Common gaols were seen to cause convicts “to suffer more than the laws sanction or humanity approve,” so during a movement of prison reform in the Western world a number of judges, including the infamous Alexander Wood, petitioned for changes to the punitive system. When the Provincial Penitentiary of the Province of Upper Canada in Kingston opened in 1835 there was an uptick in convictions. Judges were more likely to give guilty verdicts for the opportunity of penitence.
“Penitentiary” comes from the word penitence, which means “sorrow for sins or faults.” While we often use the words interchangeably, this is distinguished from “jail,” the modern form of “gaol,” with its roots in Latin meaning “cage.” As the name implies, prisoners became the responsibility of priests and ministers who wished an educational as well as spiritual change of their charges.

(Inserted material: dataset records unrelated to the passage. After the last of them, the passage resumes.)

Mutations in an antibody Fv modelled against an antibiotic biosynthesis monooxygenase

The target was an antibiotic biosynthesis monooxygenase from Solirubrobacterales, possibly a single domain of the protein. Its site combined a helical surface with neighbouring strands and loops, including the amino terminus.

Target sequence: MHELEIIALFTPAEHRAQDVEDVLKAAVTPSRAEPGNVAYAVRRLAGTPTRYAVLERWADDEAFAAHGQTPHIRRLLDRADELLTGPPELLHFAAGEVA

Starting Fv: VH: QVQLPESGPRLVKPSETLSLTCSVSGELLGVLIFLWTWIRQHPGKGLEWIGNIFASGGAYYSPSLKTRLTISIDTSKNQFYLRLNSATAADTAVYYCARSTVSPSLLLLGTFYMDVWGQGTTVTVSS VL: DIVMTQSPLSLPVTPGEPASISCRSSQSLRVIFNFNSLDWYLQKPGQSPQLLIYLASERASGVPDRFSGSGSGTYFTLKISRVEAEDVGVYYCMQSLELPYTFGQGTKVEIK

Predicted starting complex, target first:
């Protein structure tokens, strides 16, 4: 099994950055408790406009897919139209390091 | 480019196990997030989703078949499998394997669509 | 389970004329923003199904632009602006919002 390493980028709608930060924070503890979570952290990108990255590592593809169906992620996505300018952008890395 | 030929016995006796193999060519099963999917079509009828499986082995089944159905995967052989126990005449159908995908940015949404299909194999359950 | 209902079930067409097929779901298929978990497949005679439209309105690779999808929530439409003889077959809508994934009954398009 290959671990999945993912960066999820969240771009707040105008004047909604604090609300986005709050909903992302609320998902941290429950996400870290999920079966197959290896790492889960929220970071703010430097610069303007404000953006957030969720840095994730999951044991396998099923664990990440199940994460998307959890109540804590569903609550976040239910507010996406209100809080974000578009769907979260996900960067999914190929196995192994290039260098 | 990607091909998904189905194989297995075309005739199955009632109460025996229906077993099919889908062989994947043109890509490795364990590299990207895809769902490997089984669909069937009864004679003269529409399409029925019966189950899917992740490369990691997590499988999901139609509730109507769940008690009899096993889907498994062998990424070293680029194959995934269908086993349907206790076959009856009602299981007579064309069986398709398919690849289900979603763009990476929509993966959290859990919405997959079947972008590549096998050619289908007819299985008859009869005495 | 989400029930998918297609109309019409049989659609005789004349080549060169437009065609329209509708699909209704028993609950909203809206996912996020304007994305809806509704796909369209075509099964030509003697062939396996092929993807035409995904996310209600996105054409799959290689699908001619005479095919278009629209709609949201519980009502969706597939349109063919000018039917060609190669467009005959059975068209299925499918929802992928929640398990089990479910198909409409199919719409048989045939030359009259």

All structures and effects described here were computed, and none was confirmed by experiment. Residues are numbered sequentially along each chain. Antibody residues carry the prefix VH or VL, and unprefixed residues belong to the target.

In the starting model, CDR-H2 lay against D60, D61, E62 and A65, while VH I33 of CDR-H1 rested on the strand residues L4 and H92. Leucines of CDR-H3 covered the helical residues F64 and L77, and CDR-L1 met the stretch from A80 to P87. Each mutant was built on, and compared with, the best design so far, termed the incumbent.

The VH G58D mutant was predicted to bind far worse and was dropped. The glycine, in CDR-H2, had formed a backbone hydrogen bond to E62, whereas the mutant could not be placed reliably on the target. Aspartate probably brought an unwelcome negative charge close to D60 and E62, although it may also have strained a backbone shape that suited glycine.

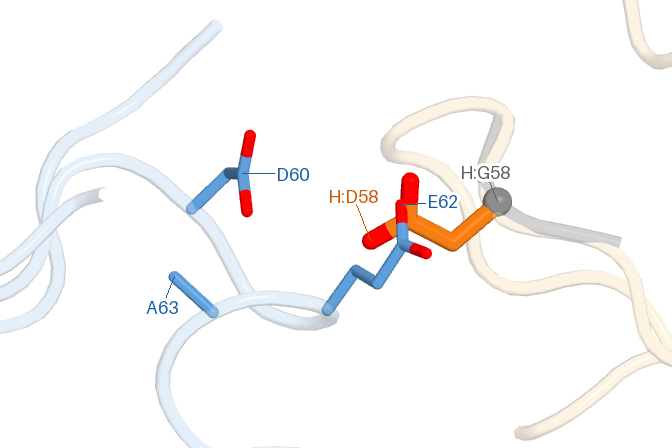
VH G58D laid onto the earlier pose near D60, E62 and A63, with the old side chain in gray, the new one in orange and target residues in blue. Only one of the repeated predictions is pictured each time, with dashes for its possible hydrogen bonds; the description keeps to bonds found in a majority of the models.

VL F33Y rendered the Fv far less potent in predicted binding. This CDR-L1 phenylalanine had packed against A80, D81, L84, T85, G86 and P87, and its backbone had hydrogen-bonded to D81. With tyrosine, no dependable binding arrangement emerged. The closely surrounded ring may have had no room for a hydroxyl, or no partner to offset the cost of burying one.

Copley notes that two men, Patrick Kelly and Samuel Moore, have the unfortunate honour of likely being the first men convicted of homosexual sex between two consenting adults in Canada. Their names appeared in The Western Herald on June 16, 1842, explaining that the two were convicted of sodomy, “to be executed on the 15th day of July next.”
We have little information on Moore other than a brief physical description; black-haired, hazel eyed, dark complexion, 39 years old when he was convicted in what is now Windsor. There’s little more information on Kelly, who was a working class Irish labourer, aged 27 when he was caught in flagrante delicto with Moore.

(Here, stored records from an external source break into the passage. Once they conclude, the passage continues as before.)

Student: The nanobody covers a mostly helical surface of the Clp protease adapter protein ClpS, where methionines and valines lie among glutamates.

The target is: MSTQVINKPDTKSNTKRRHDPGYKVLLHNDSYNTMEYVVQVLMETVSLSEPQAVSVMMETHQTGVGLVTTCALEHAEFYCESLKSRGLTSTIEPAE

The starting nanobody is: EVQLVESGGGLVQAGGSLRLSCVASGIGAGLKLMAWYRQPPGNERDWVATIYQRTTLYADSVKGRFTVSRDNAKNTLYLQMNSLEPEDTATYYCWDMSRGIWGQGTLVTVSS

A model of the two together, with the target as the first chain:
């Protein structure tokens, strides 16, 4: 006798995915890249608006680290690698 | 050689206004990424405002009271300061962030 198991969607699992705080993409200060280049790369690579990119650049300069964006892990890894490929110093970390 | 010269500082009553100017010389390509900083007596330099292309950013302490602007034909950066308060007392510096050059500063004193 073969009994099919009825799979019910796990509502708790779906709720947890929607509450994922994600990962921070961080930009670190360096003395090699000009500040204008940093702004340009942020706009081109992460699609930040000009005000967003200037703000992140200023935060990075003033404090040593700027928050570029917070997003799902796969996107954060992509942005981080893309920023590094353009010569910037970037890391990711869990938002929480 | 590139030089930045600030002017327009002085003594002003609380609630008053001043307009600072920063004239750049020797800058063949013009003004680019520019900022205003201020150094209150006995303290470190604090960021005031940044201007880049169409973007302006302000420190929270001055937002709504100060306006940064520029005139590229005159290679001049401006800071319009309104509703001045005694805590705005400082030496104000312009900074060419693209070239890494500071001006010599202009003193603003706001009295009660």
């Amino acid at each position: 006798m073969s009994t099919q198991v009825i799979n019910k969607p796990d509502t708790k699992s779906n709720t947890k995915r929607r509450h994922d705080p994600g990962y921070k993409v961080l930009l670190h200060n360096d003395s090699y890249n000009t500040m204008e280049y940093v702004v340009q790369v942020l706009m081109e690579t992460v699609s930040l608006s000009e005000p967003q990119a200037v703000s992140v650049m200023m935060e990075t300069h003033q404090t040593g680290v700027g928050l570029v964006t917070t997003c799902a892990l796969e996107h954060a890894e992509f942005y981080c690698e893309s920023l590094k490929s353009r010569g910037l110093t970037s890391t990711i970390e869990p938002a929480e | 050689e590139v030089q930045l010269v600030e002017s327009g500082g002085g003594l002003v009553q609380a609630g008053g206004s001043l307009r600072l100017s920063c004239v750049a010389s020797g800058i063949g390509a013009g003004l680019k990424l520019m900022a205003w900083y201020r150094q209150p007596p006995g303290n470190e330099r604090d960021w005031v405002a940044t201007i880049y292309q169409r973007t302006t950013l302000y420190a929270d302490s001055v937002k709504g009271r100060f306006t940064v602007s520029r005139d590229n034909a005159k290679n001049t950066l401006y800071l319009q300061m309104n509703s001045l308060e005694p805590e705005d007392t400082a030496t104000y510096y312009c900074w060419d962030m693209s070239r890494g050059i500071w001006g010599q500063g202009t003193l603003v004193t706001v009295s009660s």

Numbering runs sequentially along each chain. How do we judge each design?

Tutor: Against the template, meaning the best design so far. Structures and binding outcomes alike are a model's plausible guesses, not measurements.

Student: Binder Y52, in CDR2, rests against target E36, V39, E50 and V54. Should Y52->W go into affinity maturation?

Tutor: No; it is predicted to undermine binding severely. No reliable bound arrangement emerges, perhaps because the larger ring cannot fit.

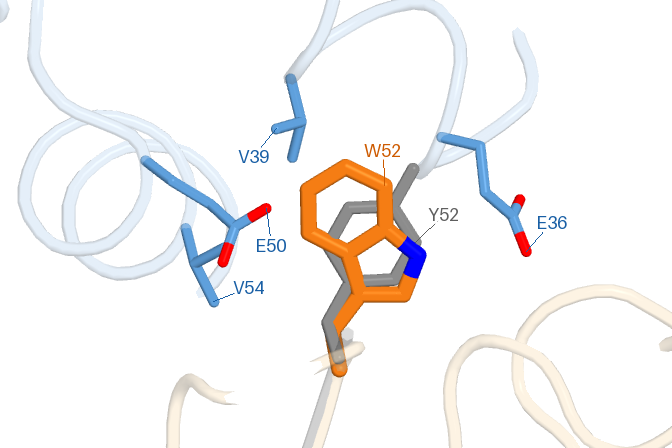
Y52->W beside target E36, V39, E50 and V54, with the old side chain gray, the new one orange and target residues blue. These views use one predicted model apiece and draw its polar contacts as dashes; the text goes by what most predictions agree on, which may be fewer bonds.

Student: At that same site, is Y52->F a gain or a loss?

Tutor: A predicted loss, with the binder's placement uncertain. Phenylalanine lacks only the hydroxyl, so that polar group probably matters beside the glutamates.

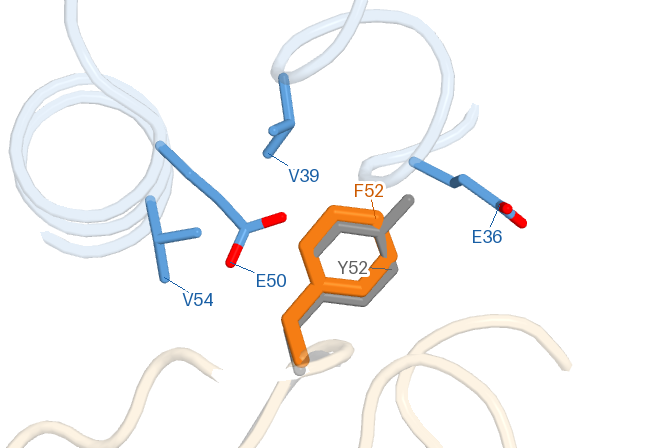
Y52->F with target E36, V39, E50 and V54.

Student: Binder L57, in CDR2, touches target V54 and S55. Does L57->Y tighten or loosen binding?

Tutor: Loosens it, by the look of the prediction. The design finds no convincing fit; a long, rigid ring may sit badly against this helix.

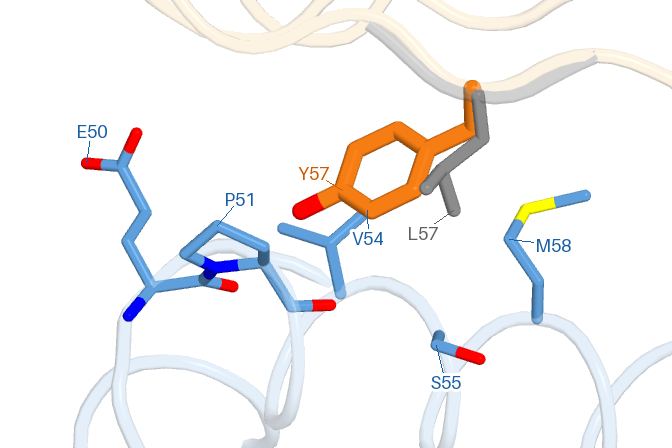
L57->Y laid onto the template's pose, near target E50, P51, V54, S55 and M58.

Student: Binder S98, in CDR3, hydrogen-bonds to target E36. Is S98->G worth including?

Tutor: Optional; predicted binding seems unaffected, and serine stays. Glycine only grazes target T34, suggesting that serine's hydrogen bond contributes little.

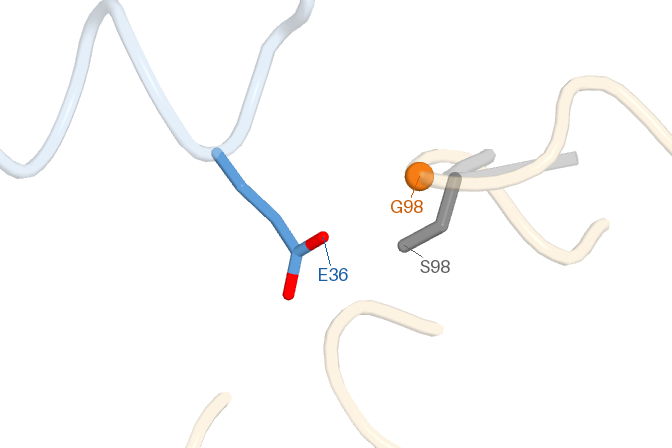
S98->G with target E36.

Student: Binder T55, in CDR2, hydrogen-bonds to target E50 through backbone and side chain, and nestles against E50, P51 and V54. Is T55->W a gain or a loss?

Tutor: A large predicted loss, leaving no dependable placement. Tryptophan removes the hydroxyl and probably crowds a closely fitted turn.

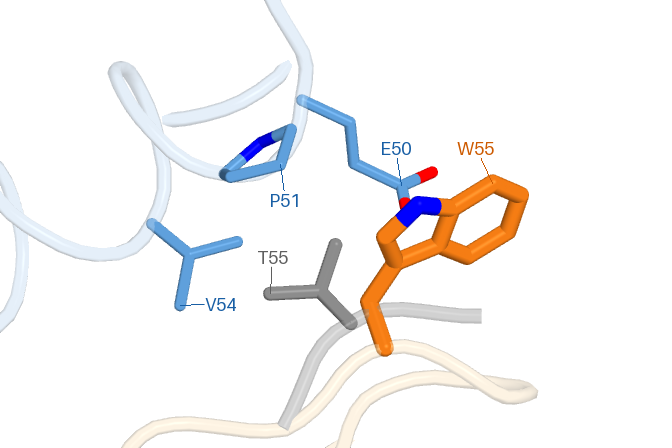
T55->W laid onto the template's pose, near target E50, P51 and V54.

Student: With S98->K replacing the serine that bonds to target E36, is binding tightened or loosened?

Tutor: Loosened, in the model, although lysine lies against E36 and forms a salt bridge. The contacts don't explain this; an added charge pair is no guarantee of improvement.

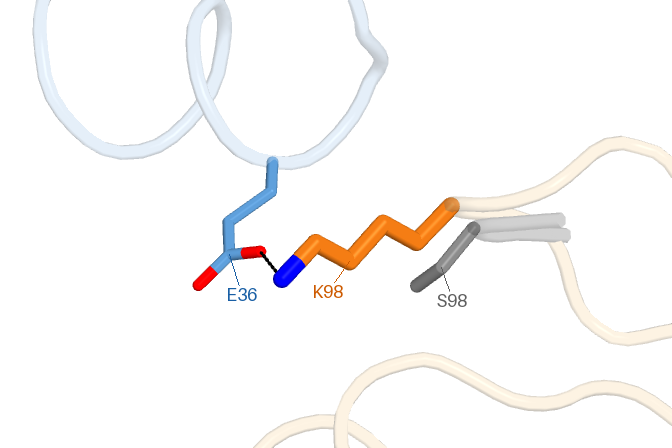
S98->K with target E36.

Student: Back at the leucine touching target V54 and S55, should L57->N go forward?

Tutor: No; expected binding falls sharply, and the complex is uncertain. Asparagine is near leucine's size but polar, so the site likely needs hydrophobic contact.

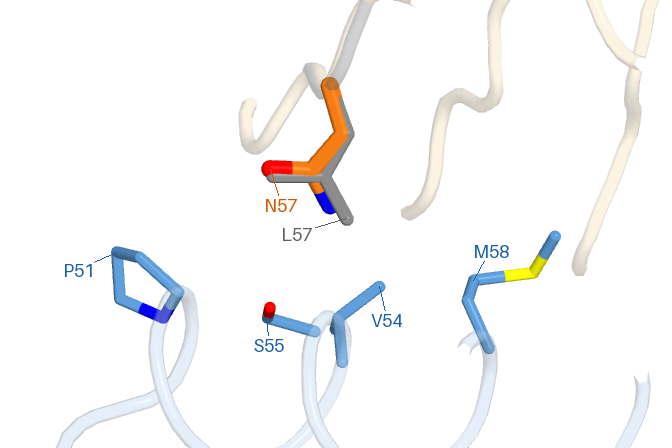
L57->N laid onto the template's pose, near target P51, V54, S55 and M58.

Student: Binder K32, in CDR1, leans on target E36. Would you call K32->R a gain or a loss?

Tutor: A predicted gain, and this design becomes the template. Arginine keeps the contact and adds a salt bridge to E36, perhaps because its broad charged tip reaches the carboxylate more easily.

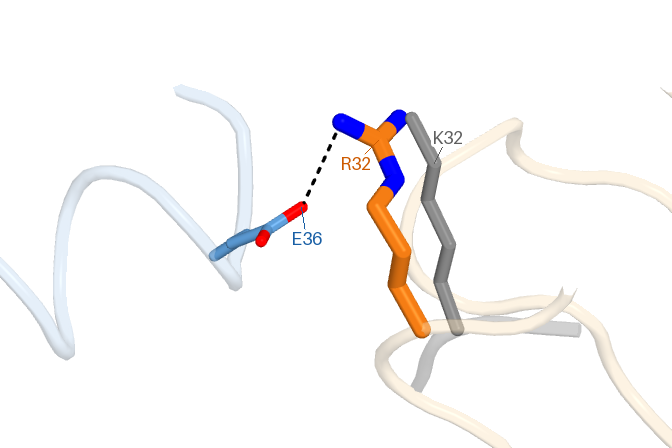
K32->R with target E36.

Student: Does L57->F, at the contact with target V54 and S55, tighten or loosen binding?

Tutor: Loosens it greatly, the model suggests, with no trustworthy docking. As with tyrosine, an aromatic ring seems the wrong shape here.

They had separate trials on the same day and shared a witness, John Cooper, likely the man who caught them in the act. Literally catching sodomites with their pants down was the only evidence that could result in a conviction; another reason convictions between consenting adults were so rare through the British Empire before “gross indecency” laws. Kelly apparently had a bit of a reputation, as other men, including a sergeant, testified at his trial. Like other convicts, they were not executed. The governor general dictated that instead of death, Kelly and Moore’s punishment “should be commuted into Imprisonment in the Provincial Penitentiary during the term of their respective natural lives . . .”

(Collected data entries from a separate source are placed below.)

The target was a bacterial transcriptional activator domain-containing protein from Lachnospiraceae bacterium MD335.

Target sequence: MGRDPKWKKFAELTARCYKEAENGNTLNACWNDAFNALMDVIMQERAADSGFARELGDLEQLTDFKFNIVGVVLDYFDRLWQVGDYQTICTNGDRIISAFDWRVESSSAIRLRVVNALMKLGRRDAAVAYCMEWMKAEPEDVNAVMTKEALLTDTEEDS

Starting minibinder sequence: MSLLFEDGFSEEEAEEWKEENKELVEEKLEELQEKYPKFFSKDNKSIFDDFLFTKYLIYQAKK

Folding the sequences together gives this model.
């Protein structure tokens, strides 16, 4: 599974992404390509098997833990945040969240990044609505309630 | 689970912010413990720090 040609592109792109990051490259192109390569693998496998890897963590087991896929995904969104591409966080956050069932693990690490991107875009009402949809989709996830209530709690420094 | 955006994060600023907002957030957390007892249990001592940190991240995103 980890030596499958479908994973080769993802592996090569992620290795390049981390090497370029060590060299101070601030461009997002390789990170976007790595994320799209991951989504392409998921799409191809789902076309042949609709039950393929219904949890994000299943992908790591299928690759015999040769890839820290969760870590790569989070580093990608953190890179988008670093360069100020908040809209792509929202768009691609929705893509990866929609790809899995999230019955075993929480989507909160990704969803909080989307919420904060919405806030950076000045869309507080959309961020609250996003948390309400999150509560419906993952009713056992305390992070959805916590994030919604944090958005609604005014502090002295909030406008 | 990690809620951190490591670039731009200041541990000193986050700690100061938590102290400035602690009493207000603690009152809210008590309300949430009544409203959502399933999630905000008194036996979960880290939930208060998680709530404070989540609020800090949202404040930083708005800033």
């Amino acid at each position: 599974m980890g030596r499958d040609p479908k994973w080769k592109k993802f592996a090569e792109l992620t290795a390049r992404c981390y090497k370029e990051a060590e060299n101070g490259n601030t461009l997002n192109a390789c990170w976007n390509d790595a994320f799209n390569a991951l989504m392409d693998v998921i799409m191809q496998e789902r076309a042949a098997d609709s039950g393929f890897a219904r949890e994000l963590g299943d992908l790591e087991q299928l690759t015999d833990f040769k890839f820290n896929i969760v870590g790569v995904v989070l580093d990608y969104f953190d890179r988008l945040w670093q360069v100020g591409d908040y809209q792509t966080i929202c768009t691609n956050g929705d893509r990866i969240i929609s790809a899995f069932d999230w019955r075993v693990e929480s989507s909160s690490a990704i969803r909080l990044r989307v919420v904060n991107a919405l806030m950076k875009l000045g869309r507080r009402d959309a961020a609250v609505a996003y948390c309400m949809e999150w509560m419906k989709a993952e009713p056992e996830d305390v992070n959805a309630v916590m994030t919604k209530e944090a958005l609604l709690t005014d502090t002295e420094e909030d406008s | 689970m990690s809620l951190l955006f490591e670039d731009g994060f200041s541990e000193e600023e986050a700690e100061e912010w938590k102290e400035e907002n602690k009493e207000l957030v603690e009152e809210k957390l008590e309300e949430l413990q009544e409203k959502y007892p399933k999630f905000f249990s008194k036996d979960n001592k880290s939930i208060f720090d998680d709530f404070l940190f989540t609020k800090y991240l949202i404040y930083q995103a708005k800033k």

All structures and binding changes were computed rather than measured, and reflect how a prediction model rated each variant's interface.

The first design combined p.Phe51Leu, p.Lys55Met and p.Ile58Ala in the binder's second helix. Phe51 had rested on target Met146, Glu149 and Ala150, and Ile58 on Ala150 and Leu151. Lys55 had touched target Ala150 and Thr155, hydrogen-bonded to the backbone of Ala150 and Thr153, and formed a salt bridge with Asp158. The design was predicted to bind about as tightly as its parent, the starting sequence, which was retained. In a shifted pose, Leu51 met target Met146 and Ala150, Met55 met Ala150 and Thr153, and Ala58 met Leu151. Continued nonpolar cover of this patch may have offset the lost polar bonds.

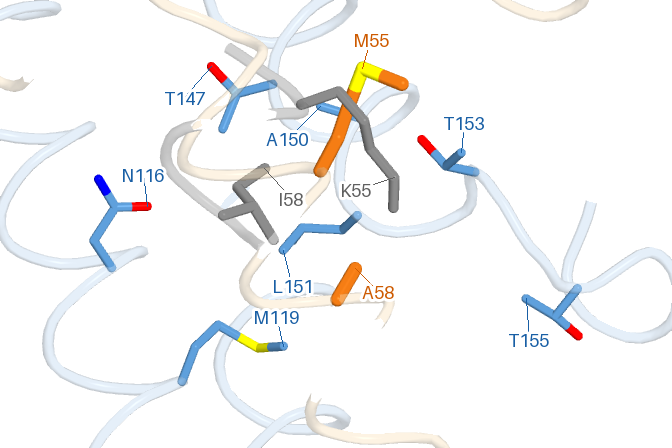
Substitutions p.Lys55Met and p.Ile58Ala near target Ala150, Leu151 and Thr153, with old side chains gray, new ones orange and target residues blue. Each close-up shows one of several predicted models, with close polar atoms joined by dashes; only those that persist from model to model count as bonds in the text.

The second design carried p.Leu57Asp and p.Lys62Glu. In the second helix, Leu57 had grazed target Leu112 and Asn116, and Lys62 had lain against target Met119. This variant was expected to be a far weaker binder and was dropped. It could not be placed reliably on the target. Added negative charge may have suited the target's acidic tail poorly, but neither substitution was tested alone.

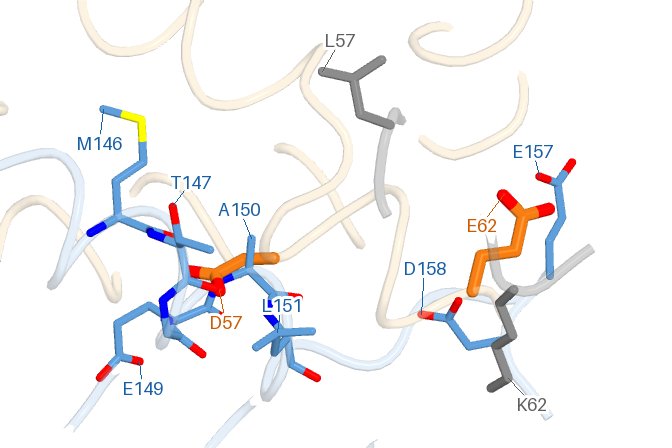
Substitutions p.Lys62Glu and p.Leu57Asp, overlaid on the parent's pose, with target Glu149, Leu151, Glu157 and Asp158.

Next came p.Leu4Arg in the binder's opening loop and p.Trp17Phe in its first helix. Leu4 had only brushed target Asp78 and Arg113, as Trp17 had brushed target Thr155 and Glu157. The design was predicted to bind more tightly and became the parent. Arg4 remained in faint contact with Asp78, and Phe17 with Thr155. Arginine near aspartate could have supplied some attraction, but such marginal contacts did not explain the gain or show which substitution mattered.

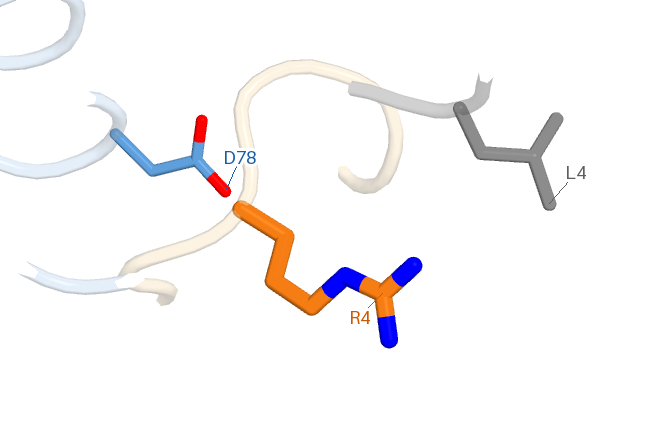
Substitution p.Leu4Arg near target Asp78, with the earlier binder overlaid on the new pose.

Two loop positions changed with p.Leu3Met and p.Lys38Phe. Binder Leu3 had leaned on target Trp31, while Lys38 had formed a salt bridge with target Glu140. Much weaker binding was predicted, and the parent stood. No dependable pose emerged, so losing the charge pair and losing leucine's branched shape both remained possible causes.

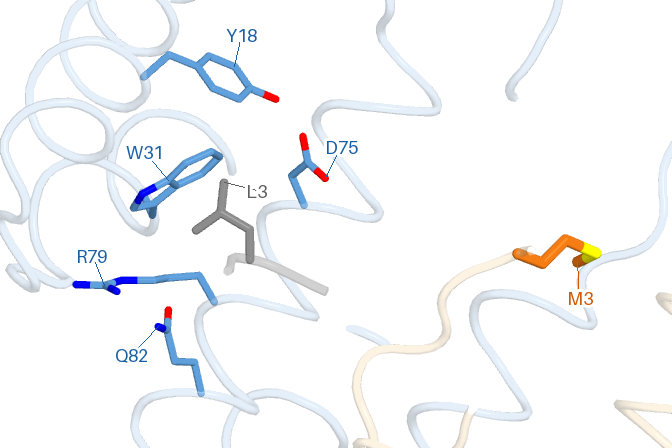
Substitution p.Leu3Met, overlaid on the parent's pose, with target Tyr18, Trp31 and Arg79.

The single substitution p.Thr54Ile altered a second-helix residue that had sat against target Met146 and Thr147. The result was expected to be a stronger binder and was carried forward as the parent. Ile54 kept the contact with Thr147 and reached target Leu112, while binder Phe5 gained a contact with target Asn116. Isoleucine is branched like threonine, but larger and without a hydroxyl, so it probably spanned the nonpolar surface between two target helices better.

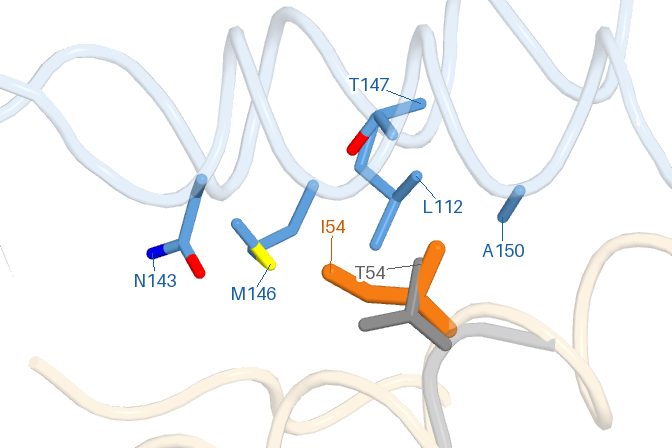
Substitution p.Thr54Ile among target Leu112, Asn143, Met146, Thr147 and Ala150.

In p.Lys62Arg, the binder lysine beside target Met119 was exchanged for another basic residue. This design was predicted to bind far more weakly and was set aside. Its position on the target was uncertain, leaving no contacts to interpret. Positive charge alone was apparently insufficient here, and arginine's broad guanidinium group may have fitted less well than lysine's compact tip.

While life in the penitentiary was a vast improvement over the gaols, the penitentiary’s first sodomites had to contend with a cruel warden who was eventually fired after a scandal and provincial inquiry — among his cruelties, he apparently had a thing for “brutal whippings of children as young as 10 for such crimes as ‘smiling’ and ‘laughing.’” To the outside world, prisoners were becoming productive members of society in penitentiaries. Charles Dickens visited the Kingston Penitentiary in 1842, the same year as our sodomites’ convictions, and wrote:
“There is an admirable jail here, well and wisely governed, and excellently regulated, in every respect. The men were employed as shoemakers, ropemakers, blacksmiths, tailors, carpenters, and stonecutters; and in building a new prison, which was pretty far advanced towards completion. The female prisoners were occupied in needlework.”
Despite Dickens’ glowing review, Kelly’s name comes up as “a life-prisoner for sodomy” when he complained of medical neglect and mistreatment. After falling off some scaffolding in September of 1845, Kelly claimed to an inspector four years later “that he was a fortnight in his cell before it was discovered that his thigh was broken.” While it was then treated, he claimed his leg was now “lame.” The report notes that inspections by the Surgeon were regular, that Kelly had mixed up his dates, and that he admitted to not keeping off his leg as directed by the doctor, so the complaint was dismissed, even though Kelly’s leg never healed properly.
We don’t know if Kelly and Moore, both eventually released despite the life sentence, were longterm lovers or a one-time, interrupted encounter. Taking off his historian’s hat, Copley describes a sense of outrage. Kelly, Smith and two other convicted sodomites — there were only ever five in Canada as far as his research has found — who ended up in the penitentiary were all consenting adults; one of them, an older man, died of the “prisoner’s disease” while serving time, while “Samuel Moore and Patrick Kelly were delivered to the tender care of a warden known to be a brutal psychopath, for a ‘sin’ of desire and a ‘crime’ with no victim,” writes Copley.
I like to posthumously give them a small win over the judicial system. If the convicts ended up becoming penitents, feeling “sorrow for sins or faults,” I would like to imagine the only sorrow they ever ended up feeling was regret for getting caught, and that they went back to their lawbreaking ways after their eventual release.